Your assignment: Each line that contains the word "contacts" is to be copied from the records below.

Supplied material:
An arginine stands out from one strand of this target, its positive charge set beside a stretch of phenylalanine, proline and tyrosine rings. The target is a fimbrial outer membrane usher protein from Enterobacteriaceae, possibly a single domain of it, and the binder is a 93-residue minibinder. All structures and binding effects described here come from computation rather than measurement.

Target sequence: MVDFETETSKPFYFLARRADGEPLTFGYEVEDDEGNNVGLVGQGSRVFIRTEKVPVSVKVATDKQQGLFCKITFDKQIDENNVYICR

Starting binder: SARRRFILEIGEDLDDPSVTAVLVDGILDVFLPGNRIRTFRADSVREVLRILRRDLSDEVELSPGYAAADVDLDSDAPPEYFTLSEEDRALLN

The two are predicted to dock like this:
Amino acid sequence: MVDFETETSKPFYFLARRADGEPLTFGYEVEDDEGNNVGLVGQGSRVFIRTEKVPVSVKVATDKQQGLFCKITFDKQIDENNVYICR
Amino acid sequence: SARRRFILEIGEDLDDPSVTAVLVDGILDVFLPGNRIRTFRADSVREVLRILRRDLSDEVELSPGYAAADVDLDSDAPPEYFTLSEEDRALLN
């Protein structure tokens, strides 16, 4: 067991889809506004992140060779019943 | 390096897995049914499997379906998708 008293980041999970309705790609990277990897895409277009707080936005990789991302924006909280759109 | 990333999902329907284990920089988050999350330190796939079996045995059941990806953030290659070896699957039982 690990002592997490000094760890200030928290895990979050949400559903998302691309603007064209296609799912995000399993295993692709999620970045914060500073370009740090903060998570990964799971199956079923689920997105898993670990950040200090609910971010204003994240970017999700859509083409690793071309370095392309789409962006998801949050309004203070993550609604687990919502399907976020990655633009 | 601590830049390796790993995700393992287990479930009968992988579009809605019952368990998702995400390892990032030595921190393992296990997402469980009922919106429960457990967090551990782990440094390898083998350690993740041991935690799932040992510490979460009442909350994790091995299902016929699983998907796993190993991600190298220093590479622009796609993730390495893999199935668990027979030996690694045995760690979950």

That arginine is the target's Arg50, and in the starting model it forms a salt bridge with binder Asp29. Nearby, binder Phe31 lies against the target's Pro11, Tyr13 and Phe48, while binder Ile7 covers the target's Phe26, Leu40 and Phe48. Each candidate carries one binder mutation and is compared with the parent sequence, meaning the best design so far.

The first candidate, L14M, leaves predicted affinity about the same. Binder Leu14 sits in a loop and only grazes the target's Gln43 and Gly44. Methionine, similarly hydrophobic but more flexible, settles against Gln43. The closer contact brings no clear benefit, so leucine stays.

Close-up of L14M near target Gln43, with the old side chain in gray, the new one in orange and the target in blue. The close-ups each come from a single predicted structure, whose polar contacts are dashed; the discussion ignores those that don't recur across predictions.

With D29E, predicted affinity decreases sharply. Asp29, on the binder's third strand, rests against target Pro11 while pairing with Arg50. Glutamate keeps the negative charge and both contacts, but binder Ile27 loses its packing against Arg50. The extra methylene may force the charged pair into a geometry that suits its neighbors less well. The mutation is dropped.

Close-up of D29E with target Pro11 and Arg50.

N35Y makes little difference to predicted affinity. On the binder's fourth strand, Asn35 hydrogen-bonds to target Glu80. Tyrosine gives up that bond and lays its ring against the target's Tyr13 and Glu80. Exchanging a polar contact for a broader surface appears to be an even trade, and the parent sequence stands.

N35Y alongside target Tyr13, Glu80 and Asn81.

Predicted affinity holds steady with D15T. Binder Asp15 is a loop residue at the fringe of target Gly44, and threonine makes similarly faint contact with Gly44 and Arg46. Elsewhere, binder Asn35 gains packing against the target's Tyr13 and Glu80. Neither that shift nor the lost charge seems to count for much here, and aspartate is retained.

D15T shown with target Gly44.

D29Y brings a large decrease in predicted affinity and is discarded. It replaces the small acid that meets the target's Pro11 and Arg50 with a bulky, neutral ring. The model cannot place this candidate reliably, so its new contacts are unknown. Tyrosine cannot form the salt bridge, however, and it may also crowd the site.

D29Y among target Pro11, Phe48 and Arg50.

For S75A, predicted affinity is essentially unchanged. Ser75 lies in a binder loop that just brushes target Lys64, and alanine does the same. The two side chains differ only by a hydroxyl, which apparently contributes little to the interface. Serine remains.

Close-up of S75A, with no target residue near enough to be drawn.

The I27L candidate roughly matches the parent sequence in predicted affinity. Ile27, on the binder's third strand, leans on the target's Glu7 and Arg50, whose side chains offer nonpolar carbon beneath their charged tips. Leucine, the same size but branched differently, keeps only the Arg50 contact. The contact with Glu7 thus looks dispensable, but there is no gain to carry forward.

Solution for this problem:
Close-up of L14M near target Gln43, with the old side chain in gray, the new one in orange and the target in blue. The close-ups each come from a single predicted structure, whose polar contacts are dashed; the discussion ignores those that don't recur across predictions.
With D29E, predicted affinity decreases sharply. Asp29, on the binder's third strand, rests against target Pro11 while pairing with Arg50. Glutamate keeps the negative charge and both contacts, but binder Ile27 loses its packing against Arg50. The extra methylene may force the charged pair into a geometry that suits its neighbors less well. The mutation is dropped.
D29Y brings a large decrease in predicted affinity and is discarded. It replaces the small acid that meets the target's Pro11 and Arg50 with a bulky, neutral ring. The model cannot place this candidate reliably, so its new contacts are unknown. Tyrosine cannot form the salt bridge, however, and it may also crowd the site.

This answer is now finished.